Wednesday, September 17, 2008

Still Not The End of the World: No Britains Dead

Wired blog reports on a remarkable recent example of hacking, in no less a venue than the Large Hydron Collider in Geneva at CERN :

"Shortly after physicists activated the Collider on Wednesday, hackers identifying themselves as Group 2600 of the Greek Security Team accessed computers connected to the Compact Muon Solenoid detector, one of four key subsystems responsible for monitoring the collisions of protons speeding around the 18-mile track near Geneva, Switzerland.

A few scientists had worried that the experiment could inadvertently create a planet-swallowing black hole. Physicists called this impossible, or at least extraordinarily unlikely. But the hack raises a different sort of worst-case scenario: the largest and most complicated science experiment in history, intended to reveal basic information about the composition of matter, derailed by malevolent intruders."


According to the Telegraph, the hackers were "one step away" from the computer control system of one of the huge detectors of the machine, a vast magnet that weighs 12,500 tons, measuring around 21 metres in length and 15 metres wide/high.
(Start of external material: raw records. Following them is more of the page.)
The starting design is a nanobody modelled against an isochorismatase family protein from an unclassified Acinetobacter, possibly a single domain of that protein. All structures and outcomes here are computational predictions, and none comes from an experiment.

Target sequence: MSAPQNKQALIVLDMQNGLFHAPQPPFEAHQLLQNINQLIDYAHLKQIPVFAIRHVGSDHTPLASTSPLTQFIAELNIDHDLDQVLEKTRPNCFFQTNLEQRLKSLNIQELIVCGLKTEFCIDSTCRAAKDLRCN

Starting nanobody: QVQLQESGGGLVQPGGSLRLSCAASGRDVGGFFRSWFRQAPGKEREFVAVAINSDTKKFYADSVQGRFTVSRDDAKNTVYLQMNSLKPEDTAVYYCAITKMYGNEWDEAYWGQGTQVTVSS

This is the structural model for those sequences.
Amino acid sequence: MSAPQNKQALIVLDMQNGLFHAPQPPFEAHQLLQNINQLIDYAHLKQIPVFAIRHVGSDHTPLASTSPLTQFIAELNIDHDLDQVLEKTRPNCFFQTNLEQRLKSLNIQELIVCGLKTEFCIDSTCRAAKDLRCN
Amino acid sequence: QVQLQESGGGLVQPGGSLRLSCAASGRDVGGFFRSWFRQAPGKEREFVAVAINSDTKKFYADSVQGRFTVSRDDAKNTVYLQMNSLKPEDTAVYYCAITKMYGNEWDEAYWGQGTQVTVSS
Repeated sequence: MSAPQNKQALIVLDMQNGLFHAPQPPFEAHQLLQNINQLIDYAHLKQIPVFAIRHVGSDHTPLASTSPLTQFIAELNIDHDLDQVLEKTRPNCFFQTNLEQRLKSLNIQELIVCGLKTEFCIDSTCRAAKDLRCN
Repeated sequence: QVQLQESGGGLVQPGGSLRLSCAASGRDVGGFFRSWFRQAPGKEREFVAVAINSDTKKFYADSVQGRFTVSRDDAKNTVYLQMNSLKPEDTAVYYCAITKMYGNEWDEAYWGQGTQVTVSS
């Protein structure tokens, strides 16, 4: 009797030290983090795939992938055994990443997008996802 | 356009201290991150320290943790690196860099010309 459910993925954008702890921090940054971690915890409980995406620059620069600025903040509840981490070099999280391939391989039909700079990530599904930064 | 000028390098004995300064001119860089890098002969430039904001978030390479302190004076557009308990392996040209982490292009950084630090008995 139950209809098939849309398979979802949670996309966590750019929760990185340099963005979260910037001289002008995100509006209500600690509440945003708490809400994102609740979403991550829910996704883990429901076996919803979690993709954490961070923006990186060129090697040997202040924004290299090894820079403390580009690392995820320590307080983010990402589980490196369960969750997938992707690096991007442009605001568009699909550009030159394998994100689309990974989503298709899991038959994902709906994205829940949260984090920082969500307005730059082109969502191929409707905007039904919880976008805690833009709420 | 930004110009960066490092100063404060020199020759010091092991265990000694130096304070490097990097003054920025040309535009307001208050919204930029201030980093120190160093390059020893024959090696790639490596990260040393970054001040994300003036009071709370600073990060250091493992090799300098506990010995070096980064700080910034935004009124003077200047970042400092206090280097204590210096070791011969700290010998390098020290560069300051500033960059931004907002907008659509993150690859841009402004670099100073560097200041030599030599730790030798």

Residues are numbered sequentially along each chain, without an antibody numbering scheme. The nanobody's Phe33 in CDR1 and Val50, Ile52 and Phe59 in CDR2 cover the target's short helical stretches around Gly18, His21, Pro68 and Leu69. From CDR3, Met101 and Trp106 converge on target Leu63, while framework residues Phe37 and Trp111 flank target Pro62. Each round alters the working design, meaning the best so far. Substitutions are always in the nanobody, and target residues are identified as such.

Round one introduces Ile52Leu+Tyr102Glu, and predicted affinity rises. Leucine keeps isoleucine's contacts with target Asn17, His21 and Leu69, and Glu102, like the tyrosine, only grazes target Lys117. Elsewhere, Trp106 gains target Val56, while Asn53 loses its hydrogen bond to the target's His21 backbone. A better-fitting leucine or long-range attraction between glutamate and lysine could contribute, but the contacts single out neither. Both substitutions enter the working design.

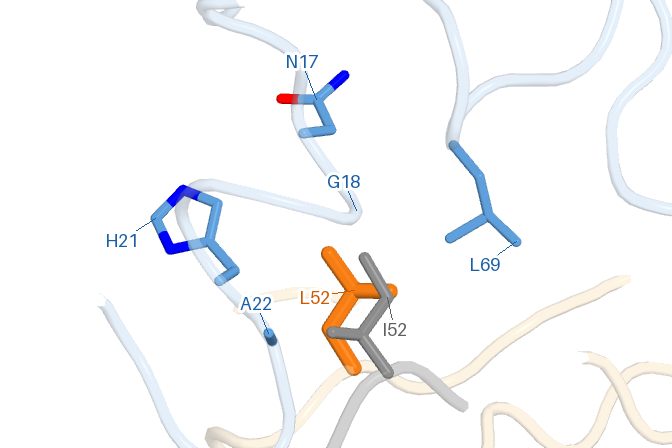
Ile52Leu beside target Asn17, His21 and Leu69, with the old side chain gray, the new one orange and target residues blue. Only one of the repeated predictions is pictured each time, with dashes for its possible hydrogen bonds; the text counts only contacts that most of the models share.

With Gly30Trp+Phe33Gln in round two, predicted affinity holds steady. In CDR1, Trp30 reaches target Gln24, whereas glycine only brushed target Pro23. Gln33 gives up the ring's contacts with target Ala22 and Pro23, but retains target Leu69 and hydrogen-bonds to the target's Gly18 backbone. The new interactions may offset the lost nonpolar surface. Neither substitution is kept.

Fun as it might be to speculate on whether hackers could have generated The End of the World (movie rights opending, surely) it's very clear that the worst that could have been done would have been the derailing or contamination of the experiemental results. But considering that £4.4 billion was spent on the LHC, even that would have been somewhat more serious than hax0r tricks.

If the US wants to sentence Gary McKinnon to life, what would they do to these guys if they get hold of them? Luckily for them if they ever get caught, the jurisdiction would presumably fall to the Swiss or Greek courts!